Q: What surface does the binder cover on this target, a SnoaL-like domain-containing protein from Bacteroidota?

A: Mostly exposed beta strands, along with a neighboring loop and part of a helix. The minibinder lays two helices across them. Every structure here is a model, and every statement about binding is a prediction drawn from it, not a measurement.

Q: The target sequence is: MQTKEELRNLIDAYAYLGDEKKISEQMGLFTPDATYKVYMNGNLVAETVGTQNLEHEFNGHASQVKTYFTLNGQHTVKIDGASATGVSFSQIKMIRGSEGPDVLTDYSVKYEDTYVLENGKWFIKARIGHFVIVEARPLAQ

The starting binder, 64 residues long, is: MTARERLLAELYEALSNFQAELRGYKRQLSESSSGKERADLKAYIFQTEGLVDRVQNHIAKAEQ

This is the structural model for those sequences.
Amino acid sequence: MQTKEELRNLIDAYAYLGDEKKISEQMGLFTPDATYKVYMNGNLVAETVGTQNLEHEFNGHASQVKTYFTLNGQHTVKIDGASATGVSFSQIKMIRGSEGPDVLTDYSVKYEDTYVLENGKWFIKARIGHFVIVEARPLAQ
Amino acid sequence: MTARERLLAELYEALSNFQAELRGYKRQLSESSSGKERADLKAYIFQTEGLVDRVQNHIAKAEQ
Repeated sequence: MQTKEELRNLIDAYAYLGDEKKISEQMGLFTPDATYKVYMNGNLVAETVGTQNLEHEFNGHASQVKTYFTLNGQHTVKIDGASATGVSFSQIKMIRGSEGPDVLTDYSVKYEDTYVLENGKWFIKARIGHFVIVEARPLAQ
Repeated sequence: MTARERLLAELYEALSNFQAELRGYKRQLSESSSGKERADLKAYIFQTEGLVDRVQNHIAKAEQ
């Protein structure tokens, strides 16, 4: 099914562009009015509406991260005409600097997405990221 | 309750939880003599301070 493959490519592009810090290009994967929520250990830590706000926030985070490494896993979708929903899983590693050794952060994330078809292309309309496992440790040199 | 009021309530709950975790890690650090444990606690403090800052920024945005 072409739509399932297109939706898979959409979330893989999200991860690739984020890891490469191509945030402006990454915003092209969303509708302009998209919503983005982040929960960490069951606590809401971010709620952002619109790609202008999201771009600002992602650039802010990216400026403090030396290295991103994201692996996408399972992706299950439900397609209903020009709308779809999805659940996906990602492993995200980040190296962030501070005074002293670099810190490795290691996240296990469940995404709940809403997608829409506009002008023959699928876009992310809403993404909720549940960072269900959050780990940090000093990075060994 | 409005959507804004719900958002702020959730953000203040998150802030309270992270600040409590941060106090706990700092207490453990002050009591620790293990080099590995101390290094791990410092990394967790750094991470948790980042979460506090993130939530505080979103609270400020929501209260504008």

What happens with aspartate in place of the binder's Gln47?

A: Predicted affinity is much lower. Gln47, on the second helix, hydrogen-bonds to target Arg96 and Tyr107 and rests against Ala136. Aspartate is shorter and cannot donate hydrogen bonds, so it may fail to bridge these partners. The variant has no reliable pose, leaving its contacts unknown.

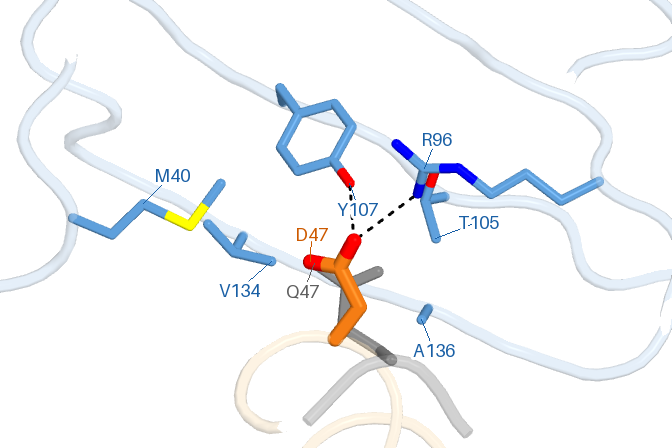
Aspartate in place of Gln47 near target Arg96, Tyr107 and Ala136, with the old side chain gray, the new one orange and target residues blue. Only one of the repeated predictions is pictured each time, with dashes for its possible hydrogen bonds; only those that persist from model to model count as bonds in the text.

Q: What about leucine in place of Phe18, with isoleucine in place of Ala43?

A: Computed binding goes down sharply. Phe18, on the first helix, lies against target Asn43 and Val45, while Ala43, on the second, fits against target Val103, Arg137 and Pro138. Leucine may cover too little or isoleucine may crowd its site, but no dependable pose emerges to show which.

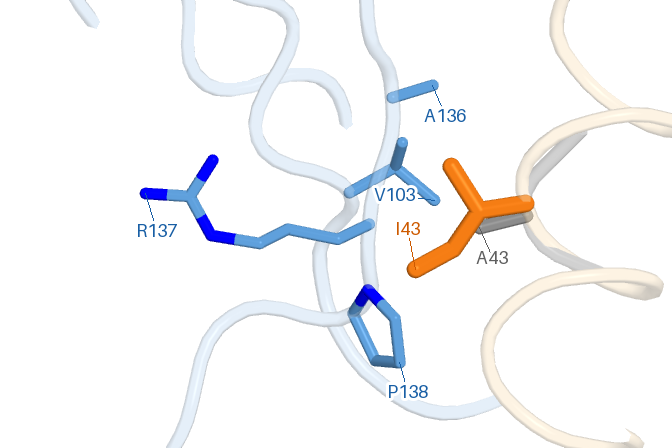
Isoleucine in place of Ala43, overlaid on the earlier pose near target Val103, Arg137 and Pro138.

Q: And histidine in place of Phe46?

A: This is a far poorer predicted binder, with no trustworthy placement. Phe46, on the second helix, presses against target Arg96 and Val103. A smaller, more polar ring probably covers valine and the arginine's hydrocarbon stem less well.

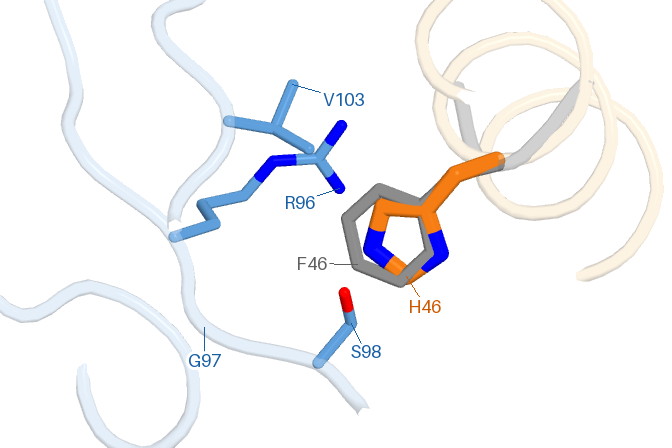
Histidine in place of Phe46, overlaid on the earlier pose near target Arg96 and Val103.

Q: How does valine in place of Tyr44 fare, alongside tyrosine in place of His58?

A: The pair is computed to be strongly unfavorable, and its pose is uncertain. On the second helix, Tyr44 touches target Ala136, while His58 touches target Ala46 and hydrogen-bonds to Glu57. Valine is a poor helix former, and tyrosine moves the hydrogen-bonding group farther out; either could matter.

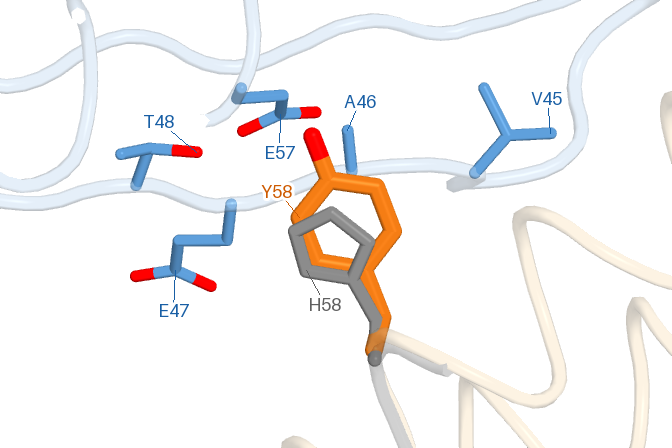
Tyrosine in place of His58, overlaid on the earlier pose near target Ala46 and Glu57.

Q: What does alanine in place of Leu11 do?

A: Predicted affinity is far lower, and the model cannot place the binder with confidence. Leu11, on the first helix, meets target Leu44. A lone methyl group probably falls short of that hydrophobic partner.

- **Task directions**: Check each line of the entries above for the string "near", and return those that contain it.

- **Task output**:
Aspartate in place of Gln47 near target Arg96, Tyr107 and Ala136, with the old side chain gray, the new one orange and target residues blue. Only one of the repeated predictions is pictured each time, with dashes for its possible hydrogen bonds; only those that persist from model to model count as bonds in the text.
Isoleucine in place of Ala43, overlaid on the earlier pose near target Val103, Arg137 and Pro138.
Histidine in place of Phe46, overlaid on the earlier pose near target Arg96 and Val103.
Tyrosine in place of His58, overlaid on the earlier pose near target Ala46 and Glu57.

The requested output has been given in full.